Natural CsA analogs and their antiviral efficacy against A/WSN/33 (H1N1). (A) Molecular structures of CsA (1), CsC (3), CsD (4), and CsH (5). (B) Anti-viral efficacy of CsA analogs against A/WSN/33 (H1N1). WJ332 is a known M2-S31N channel inhibitor and was used as a positive control (A/WSN/33 contains M2-S31N mutant and it is sensitive to WJ332). CsD (4) and CsH (5) displayed similar efficacy against A/WSN/33 (H1N1) as CsA (1); CsC (3) is slightly less effective than CsA (1). *, p<0.05; **, p<0.01; ***, p<0.001 in two-tail t-test when compared with No Drug condition.

Figure 4

Synthesis scheme of CsA analogs. Detailed synthesis procedures and compound characterization can be found in the Supporting Information.

Figure 5

Anti-viral efficacy of semi-synthesized CsA analogs against A/WSN/33 (H1N1) virus, and their cytotoxicity. (A) Anti-viral efficacy was evaluated with plaque reduction assay. All compounds were tested at 10 μM, and compounds (14) and (19) displayed severe cytopathic effect after 48 hours at 10 μM and no cells remained on the dishes. *, p<0.05; **, p<0.01; ***, p<0.001 in two-tail t-test when compared with No Drug condition. (B) Cytotoxicity of CsA (1) and its analogs.
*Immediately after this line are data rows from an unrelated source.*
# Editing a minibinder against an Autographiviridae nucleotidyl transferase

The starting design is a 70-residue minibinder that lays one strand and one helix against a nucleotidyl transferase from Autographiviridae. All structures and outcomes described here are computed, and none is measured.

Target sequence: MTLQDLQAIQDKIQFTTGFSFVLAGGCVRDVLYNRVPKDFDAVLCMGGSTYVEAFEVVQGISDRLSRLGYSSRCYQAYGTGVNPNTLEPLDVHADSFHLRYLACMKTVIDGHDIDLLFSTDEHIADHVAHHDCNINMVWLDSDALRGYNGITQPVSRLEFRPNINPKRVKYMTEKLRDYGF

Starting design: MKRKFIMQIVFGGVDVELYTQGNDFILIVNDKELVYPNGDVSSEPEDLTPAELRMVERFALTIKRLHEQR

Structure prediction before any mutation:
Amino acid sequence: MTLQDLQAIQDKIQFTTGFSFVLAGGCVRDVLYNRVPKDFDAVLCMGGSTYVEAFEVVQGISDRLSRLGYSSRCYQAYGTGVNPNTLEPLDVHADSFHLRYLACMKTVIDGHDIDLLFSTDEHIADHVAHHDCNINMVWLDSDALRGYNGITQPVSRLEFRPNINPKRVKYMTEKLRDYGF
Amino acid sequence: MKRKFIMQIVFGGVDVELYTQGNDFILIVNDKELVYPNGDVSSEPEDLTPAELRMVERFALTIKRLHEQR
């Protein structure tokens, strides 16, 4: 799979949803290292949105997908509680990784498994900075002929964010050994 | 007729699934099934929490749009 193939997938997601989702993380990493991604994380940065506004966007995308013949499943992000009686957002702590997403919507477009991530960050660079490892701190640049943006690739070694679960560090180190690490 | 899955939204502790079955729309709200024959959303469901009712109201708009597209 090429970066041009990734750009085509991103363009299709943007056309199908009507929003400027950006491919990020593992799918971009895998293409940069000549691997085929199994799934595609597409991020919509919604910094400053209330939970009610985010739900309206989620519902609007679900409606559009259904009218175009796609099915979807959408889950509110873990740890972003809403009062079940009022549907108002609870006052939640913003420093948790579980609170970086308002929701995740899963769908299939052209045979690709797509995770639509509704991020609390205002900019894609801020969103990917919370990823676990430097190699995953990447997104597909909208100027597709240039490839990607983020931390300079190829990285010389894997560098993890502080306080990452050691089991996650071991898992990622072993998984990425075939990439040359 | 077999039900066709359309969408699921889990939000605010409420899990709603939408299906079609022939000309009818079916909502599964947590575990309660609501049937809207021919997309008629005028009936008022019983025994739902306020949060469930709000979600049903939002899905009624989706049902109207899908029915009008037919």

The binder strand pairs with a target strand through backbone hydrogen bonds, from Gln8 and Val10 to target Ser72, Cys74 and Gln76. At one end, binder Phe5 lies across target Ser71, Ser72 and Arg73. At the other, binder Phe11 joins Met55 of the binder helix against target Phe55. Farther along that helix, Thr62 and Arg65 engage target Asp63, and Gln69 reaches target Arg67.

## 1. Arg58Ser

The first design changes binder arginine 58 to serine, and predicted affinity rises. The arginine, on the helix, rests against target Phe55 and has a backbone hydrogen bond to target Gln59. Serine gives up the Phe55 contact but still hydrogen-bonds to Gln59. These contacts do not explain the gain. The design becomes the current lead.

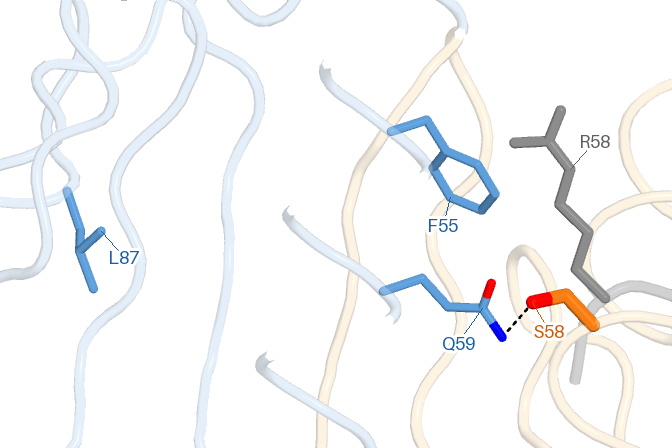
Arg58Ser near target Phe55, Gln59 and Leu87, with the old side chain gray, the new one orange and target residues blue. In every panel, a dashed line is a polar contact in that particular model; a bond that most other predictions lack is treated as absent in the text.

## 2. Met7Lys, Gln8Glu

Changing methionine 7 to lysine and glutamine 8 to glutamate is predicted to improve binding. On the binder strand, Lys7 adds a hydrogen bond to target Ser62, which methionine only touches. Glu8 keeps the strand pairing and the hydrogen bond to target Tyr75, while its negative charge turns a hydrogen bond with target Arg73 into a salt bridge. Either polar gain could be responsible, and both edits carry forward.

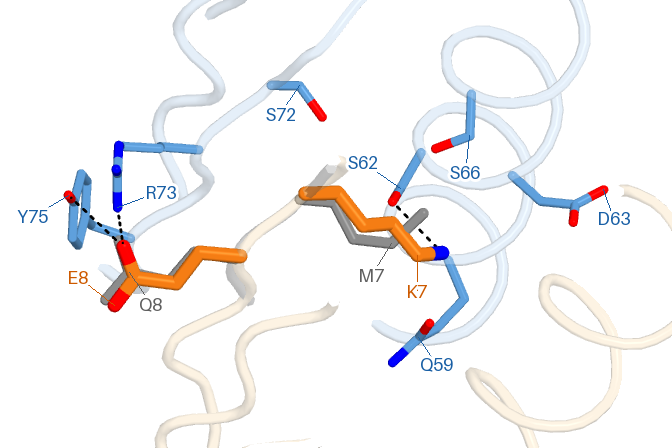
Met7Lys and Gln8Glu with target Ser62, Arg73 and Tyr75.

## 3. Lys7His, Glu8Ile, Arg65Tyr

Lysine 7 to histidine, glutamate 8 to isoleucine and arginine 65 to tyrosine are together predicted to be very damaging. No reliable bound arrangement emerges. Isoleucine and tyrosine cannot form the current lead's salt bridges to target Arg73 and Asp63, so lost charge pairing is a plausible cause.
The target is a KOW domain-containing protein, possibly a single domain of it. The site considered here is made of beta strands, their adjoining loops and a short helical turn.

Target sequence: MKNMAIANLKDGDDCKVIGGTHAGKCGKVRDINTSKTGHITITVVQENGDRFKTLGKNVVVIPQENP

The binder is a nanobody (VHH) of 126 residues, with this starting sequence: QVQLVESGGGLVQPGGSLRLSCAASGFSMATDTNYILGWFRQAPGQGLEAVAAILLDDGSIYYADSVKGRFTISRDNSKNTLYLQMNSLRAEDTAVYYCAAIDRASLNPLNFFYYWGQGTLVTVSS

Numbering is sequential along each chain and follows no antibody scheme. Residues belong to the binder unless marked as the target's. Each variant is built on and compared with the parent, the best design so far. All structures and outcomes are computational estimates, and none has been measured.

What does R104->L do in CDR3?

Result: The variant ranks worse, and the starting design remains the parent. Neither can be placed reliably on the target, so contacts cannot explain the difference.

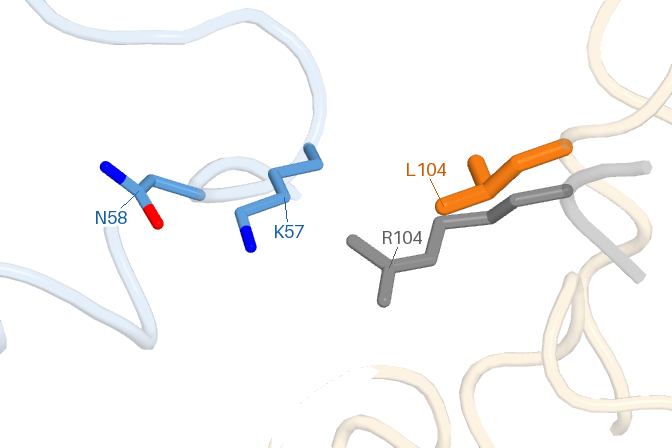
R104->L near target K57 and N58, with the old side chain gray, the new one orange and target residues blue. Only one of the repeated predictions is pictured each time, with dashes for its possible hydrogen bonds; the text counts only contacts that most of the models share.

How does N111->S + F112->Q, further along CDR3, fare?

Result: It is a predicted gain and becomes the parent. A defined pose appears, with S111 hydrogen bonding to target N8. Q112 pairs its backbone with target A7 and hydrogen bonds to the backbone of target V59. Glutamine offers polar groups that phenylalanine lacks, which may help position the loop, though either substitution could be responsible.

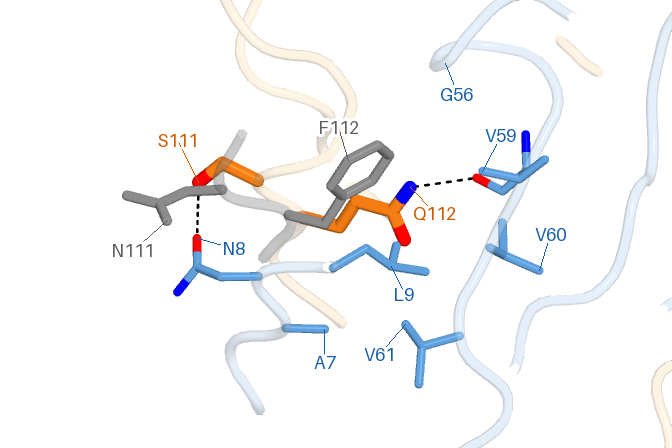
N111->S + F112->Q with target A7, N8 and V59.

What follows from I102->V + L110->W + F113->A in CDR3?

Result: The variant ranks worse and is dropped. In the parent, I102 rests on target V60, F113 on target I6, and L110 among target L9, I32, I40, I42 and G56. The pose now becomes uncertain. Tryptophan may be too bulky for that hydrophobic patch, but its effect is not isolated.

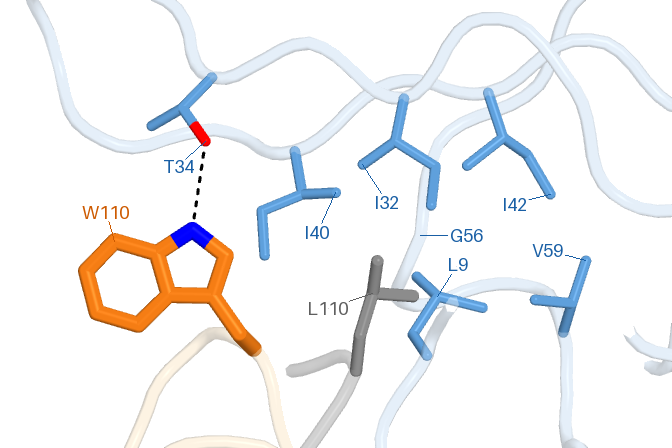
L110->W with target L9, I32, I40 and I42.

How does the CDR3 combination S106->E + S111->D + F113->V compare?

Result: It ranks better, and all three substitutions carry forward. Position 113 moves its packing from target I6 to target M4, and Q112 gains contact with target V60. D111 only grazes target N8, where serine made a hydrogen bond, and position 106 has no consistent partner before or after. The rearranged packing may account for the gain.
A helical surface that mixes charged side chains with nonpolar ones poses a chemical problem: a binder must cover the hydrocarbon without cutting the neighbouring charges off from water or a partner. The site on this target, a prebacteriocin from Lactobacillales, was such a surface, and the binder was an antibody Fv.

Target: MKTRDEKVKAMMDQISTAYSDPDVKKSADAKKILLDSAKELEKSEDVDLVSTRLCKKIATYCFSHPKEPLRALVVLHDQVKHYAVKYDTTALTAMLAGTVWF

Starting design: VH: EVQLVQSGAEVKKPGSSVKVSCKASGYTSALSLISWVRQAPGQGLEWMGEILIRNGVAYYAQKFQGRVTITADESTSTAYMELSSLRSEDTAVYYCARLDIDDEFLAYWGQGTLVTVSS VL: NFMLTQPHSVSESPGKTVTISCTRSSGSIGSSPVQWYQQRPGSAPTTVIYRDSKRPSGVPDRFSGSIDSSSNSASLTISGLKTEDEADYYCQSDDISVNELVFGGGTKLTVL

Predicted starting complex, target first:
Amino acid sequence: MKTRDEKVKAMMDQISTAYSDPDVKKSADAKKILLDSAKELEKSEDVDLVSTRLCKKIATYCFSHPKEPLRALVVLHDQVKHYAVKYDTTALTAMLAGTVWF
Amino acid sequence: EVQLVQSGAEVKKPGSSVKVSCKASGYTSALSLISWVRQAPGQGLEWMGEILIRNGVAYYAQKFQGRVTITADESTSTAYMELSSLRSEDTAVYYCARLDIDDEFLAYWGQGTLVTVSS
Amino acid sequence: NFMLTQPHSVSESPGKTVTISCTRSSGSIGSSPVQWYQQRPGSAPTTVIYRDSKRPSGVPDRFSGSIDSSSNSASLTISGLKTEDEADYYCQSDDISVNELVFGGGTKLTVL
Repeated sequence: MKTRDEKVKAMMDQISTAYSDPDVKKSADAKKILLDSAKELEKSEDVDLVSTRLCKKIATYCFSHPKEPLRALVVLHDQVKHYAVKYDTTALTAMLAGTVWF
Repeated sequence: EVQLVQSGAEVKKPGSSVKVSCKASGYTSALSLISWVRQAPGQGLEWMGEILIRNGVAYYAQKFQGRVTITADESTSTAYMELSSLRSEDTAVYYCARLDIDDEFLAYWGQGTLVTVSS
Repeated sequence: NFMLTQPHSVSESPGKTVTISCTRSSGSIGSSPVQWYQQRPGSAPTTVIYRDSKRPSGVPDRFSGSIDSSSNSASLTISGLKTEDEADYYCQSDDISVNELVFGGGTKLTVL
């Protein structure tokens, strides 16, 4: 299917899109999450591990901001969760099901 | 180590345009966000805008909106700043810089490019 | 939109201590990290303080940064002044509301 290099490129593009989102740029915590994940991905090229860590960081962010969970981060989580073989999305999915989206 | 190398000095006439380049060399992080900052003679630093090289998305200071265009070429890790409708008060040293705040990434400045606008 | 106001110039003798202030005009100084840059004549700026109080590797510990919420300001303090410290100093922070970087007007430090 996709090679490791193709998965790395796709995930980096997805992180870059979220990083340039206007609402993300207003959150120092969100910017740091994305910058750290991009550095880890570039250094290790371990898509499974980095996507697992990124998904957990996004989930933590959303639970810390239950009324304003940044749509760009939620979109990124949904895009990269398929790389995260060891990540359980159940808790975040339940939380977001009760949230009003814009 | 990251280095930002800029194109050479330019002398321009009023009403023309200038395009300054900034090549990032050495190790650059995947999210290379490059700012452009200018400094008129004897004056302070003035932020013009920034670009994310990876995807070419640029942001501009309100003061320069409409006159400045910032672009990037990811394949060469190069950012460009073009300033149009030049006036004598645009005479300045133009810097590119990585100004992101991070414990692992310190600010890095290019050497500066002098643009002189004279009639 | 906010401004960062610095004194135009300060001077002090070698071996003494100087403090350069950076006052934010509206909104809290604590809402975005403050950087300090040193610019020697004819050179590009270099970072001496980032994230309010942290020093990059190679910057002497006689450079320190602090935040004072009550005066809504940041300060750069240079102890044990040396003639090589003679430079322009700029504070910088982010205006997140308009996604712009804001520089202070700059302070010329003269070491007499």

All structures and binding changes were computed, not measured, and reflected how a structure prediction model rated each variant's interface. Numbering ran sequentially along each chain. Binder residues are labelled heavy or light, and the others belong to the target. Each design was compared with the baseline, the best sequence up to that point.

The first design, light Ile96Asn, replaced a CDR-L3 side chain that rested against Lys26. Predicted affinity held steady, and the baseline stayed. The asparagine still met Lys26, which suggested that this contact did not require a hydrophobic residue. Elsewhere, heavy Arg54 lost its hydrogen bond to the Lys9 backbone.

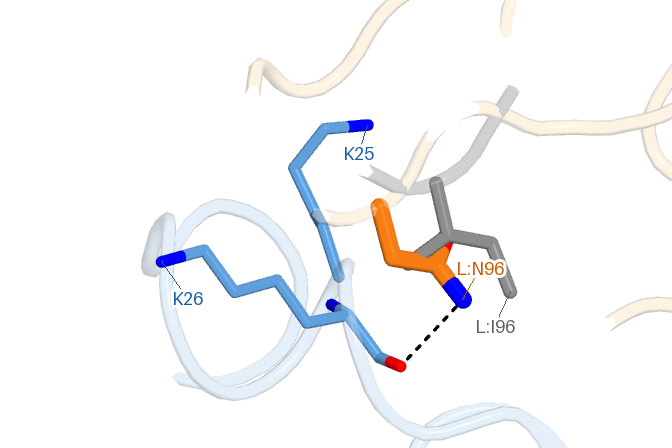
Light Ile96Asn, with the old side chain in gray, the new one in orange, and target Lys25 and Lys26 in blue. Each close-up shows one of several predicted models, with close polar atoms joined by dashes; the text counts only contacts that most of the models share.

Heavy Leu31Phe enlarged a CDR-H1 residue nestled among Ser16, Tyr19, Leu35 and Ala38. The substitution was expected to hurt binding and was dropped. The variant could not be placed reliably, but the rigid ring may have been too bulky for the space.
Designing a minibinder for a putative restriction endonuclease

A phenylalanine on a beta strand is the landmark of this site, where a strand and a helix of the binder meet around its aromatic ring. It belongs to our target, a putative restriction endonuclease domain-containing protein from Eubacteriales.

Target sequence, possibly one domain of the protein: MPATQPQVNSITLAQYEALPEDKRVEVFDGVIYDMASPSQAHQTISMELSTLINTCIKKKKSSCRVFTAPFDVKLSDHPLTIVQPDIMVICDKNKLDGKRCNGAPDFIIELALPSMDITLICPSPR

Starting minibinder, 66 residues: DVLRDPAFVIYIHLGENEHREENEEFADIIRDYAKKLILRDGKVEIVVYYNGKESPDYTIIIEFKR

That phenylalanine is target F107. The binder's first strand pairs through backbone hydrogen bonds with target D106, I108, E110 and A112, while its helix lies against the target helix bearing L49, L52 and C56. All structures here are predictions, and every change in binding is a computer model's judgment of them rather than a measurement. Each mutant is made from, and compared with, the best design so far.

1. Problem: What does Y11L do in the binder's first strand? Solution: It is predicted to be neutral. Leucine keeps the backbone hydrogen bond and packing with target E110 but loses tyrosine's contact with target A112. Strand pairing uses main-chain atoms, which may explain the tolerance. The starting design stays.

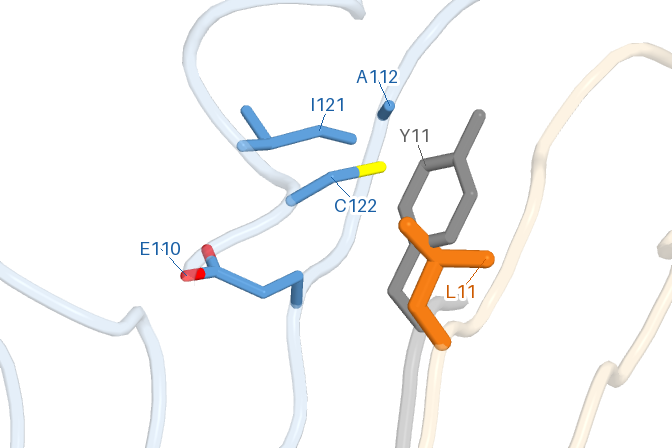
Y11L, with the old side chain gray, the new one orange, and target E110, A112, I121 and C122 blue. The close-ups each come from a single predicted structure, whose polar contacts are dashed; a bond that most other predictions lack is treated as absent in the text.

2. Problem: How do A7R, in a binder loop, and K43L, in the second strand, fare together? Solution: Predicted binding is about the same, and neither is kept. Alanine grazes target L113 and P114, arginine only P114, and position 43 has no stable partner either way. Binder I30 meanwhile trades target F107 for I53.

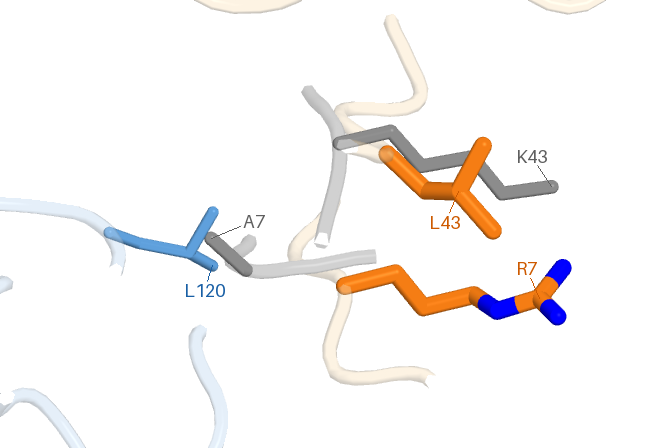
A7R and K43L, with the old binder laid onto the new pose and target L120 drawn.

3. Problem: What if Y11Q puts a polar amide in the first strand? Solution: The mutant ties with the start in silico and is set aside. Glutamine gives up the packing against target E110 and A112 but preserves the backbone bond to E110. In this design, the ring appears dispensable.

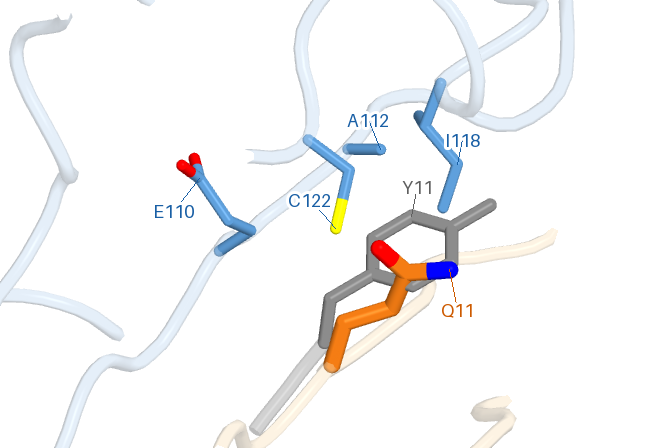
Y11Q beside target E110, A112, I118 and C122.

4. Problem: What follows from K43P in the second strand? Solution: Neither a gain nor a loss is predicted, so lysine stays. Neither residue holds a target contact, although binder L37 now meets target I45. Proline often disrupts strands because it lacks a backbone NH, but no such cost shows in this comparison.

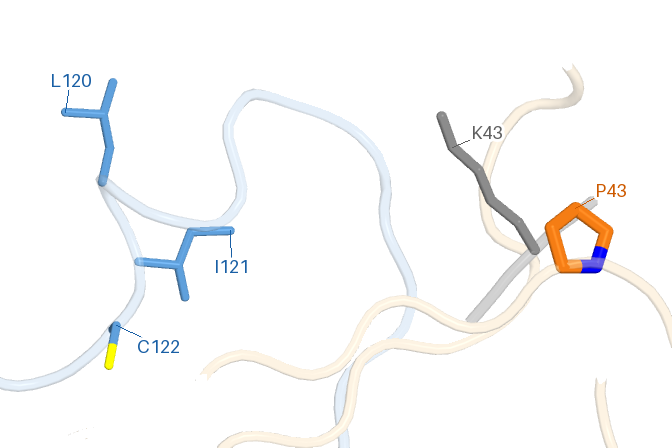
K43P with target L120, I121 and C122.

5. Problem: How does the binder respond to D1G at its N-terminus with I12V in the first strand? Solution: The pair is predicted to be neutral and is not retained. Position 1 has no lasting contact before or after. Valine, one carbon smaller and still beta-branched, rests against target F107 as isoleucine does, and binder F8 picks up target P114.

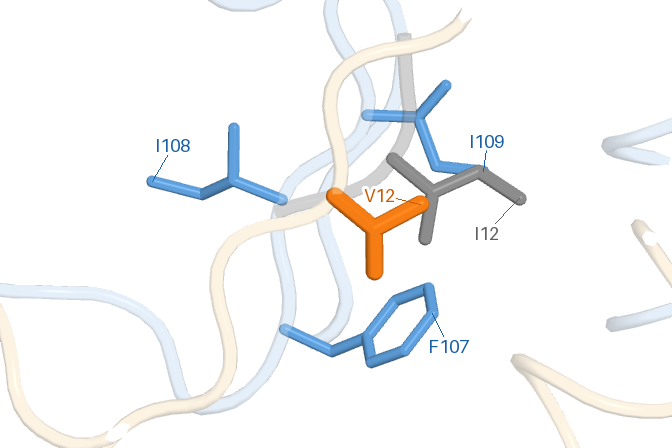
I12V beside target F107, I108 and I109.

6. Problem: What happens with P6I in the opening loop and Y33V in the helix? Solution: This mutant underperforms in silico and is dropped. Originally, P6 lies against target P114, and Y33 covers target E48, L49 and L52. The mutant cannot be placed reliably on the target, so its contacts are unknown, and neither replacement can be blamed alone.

The cytotoxicity of compounds was evaluated using the neutral red uptake assay.

Figure 6

Summary of structure–activity relationships of CsA.

Figure 7

Anti-viral efficacy of CypA inhibitor TMN355 (2) against clinically isolated influenza A and B viruses in plaque assays. 10 μM TMN355 (2) were applied to overlay media after infection with virus. TMN355 (2) is a known CypA inhibitor.

Figure 8

Time-of-addition experiments. Cells were infected with A/WSN/33 (H1N1) virus at −2 hour time point; viruses were first incubate at 4°C for 1 hour for attachment, then at 37°C for 1 hour for virus entry. At time point 0 hour, cells were washed with PBS buffer and progeny viruses were harvested at 12 hours post infection. The titer of harvested virus was determined with plaque assay. (A) Oseltamivir carboxylate time-of addition experiment. Blue arrows show the period in which 1 μM oseltamivir carboxylate is present. (B) CsA (1) time-of-addition experiment. Red arrows show the period in which 6 μM CsA (1) is present.

Figure 9

Influenza minigenome assay. CsA (1) and CsH (5) did not inhibit A/WSN/33 (H1N1) viral polymerase activity. HEK293 cells were transfected with protein expression plasmids for influenza A/WSN/33 virus polymerase subunits PB1, PB2, PA, and nucleoprotein NP. An influenza virus-specific firefly luciferase reporter and a Renilla luciferase expression plasmid were co-transfected. Two hours after transfection, 10 μM nucleozin (21), 6 μM CsA (1), or CsH (5) were added to media. Nucleozin (21) is a known NP inhibitor and was used as a positive control. The firefly luciferase activity was normalized against Renilla luciferase activity. ns, NOT significant; *, p<0.05; **, p<0.01; ***, p<0.001 in two-tail t-test when compared with DMSO condition.